On September 26, 2007, Megale was the subject of a USA Today article. On September 27, she appeared on NBC's Today Show, where she was interviewed by Meredith Vieira. On October 22, Megale was featured in an article in The Washington Post, written by Amy Orndorff. On March 28, 2008, she appeared on the CBS Evening News, talking to reporter Richard Schlesinger in a segment introduced by Katie Couric.

As she entered her teens, Megale became increasingly interested in the young adult fiction, science fiction, and fantasy genres, and soon developed a reputation as a prolific writer, cranking out such novels as The Breakers series, The Brotherhood series, the Emporium series, Overboard, The Wall Between Us, and Starborn.

On April 12, 2010, Megale presided over the ceremonial opening bell ringing at the NASDAQ MarketSite in Times Square. On May 7, 2010, she hosted an all-star boxing event to support her charity—The Shea Coline Megale Trust—at Oheka Castle in Huntington, New York.

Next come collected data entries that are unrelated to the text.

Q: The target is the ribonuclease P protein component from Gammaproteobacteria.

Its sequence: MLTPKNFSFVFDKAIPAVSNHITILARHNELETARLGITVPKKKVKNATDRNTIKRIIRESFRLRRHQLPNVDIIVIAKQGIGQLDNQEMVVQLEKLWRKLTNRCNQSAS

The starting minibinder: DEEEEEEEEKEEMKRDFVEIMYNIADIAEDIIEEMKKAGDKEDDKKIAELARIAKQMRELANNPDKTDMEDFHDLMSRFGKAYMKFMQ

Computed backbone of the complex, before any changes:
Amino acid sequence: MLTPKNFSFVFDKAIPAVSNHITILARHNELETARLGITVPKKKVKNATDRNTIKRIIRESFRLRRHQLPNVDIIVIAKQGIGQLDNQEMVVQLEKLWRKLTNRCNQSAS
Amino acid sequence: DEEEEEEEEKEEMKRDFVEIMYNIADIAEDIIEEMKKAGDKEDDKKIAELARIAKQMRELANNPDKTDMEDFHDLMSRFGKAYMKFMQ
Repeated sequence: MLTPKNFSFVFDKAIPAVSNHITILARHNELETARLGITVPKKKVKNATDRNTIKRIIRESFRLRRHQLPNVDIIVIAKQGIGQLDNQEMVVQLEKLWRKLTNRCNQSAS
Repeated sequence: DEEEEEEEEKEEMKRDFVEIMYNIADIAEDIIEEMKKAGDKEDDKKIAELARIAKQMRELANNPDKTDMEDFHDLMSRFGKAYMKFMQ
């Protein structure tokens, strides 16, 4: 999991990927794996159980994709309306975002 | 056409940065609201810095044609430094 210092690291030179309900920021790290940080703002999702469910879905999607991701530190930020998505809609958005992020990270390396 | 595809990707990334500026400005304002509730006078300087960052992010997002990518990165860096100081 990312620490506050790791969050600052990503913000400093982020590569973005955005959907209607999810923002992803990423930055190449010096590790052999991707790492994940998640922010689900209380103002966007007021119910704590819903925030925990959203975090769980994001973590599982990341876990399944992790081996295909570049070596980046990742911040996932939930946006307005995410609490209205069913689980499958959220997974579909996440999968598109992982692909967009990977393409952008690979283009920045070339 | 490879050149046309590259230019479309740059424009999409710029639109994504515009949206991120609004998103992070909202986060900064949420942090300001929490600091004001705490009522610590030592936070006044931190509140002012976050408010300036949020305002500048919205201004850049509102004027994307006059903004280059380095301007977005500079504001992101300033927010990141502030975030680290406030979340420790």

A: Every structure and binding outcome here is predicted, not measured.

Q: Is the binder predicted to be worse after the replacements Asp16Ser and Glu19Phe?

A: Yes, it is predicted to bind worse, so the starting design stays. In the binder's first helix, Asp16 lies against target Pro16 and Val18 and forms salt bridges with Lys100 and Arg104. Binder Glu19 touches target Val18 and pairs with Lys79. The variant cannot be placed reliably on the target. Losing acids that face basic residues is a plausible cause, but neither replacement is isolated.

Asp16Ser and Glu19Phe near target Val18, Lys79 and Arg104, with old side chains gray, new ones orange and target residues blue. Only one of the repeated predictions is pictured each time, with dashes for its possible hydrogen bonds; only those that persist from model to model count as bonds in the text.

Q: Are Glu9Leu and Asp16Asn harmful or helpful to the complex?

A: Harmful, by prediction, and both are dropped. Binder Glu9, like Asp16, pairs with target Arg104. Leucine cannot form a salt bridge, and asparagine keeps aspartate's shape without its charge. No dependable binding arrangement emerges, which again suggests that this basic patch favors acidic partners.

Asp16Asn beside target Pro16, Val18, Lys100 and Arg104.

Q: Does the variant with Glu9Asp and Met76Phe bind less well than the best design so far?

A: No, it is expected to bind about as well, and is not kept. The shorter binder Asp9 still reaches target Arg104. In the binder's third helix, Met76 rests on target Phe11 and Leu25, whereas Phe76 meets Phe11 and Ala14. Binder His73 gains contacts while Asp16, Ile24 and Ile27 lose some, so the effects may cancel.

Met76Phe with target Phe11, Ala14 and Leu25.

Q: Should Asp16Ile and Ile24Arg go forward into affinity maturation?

Dubbed Hassle at the Castle, the show featured appearances by such boxing legends as Evander Holyfield, Gerry Cooney, Tyrell Biggs, Pernell Whitaker, and Lou Duva, as well as the divorced parents of Lindsay Lohan—Michael and Dina—whose presence at the gathering resulted in a tense confrontation between the embattled former spouses.

On November 17, 2014, Megale attended the premiere of The Hunger Games: Mockingjay – Part 1 at the Nokia Theatre in Los Angeles, California. That same year, she penned a paranormal romantic feature film script entitled Guardian.

In 2015, it was announced that motion picture production company Lost Colony Entertainment had optioned her novel Starborn, with filmmaker Richard O'Sullivan handling the screenplay adaptation.

On May 15, 2015, Megale appeared on WCBS-TV in New York, interviewed by reporter Carolyn Gusoff about her work with Canine Companions for Independence (CCI). That same day, she gave a speech at a CCI event in Medford, New York., and was also featured in the May 15, 2007 edition of Newsday, discussing her work with CCI.

On October 23, 2018, it was announced by St. Martin's Press/Wednesday Books that her Young Adult romance novel, This Is Not a Love Scene, would be released on May 7, 2019.

==Personal life==

An advocate for people living with disabilities, Meagle founded the Shea Coline Megale Trust, a nonprofit geared towards fighting SMA and helping those who live with the disease. A progressive, she spends much of her time working with children, and with dogs used as service animals, such as Canine Companions for Independence. Shea is also an active member of the Clifton Lions Club, a community service organization in Clifton, Virginia. She served as the club president in 2026-2027.